What you have to do:
Copy each line of the records below that has "mutations" in it.

Task data:
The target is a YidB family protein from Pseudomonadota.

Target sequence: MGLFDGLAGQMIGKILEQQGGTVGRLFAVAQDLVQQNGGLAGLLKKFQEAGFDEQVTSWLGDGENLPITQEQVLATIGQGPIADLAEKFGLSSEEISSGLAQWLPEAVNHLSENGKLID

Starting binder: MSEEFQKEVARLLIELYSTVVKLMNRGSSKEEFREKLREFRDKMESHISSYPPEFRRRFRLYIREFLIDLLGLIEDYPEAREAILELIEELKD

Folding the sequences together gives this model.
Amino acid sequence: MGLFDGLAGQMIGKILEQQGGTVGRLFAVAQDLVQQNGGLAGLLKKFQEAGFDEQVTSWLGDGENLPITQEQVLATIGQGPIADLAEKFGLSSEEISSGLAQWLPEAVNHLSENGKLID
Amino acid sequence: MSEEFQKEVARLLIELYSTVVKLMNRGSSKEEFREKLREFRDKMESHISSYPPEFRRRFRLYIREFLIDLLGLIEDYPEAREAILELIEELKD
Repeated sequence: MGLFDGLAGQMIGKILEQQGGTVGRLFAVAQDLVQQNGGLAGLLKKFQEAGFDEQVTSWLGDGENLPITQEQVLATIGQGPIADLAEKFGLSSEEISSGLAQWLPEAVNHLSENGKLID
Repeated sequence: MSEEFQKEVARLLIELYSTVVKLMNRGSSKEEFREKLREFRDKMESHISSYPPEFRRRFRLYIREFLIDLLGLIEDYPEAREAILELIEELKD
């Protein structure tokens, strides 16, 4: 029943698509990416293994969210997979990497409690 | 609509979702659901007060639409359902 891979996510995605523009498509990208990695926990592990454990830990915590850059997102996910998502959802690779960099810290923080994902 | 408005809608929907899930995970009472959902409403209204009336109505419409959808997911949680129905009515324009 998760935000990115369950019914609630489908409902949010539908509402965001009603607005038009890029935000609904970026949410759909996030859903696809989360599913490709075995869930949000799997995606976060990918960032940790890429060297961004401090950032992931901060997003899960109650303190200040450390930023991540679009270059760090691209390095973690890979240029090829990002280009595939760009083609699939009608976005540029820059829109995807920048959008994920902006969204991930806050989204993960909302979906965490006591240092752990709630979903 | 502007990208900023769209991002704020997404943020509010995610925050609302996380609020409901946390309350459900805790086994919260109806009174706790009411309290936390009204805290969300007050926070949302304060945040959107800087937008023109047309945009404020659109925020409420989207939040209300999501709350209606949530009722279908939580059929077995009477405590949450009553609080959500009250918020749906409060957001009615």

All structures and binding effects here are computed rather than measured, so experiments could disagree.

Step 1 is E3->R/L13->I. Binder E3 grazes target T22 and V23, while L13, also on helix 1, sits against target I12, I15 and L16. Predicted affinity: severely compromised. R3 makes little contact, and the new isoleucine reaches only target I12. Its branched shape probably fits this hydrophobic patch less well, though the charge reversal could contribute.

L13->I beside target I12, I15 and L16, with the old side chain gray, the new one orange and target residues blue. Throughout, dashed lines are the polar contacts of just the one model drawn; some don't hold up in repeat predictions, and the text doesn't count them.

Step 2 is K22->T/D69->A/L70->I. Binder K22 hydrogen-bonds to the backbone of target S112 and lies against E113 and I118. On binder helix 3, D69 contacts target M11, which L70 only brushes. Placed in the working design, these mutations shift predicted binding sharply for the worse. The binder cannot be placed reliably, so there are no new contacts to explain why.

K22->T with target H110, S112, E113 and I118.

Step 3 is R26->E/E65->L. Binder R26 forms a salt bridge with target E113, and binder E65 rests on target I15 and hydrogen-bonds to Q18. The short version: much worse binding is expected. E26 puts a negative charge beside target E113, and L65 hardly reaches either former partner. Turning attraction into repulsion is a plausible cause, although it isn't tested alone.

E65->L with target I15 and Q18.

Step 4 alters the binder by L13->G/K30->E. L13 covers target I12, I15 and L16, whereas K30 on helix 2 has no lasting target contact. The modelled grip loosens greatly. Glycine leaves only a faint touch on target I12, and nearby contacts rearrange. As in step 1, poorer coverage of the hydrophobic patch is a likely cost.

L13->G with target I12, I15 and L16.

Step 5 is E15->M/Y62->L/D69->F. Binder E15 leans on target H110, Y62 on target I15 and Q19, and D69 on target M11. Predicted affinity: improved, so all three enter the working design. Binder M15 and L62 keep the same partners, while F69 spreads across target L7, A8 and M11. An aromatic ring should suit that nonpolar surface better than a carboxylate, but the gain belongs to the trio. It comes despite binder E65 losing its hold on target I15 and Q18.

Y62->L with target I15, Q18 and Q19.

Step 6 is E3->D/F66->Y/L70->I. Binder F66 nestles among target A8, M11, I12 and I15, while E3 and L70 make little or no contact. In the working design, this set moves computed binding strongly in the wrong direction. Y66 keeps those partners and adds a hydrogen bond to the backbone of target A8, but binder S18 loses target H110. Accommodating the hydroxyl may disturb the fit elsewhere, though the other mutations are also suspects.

Result of the task:
Step 2 is K22->T/D69->A/L70->I. Binder K22 hydrogen-bonds to the backbone of target S112 and lies against E113 and I118. On binder helix 3, D69 contacts target M11, which L70 only brushes. Placed in the working design, these mutations shift predicted binding sharply for the worse. The binder cannot be placed reliably, so there are no new contacts to explain why.
Step 6 is E3->D/F66->Y/L70->I. Binder F66 nestles among target A8, M11, I12 and I15, while E3 and L70 make little or no contact. In the working design, this set moves computed binding strongly in the wrong direction. Y66 keeps those partners and adds a hydrogen bond to the backbone of target A8, but binder S18 loses target H110. Accommodating the hydroxyl may disturb the fit elsewhere, though the other mutations are also suspects.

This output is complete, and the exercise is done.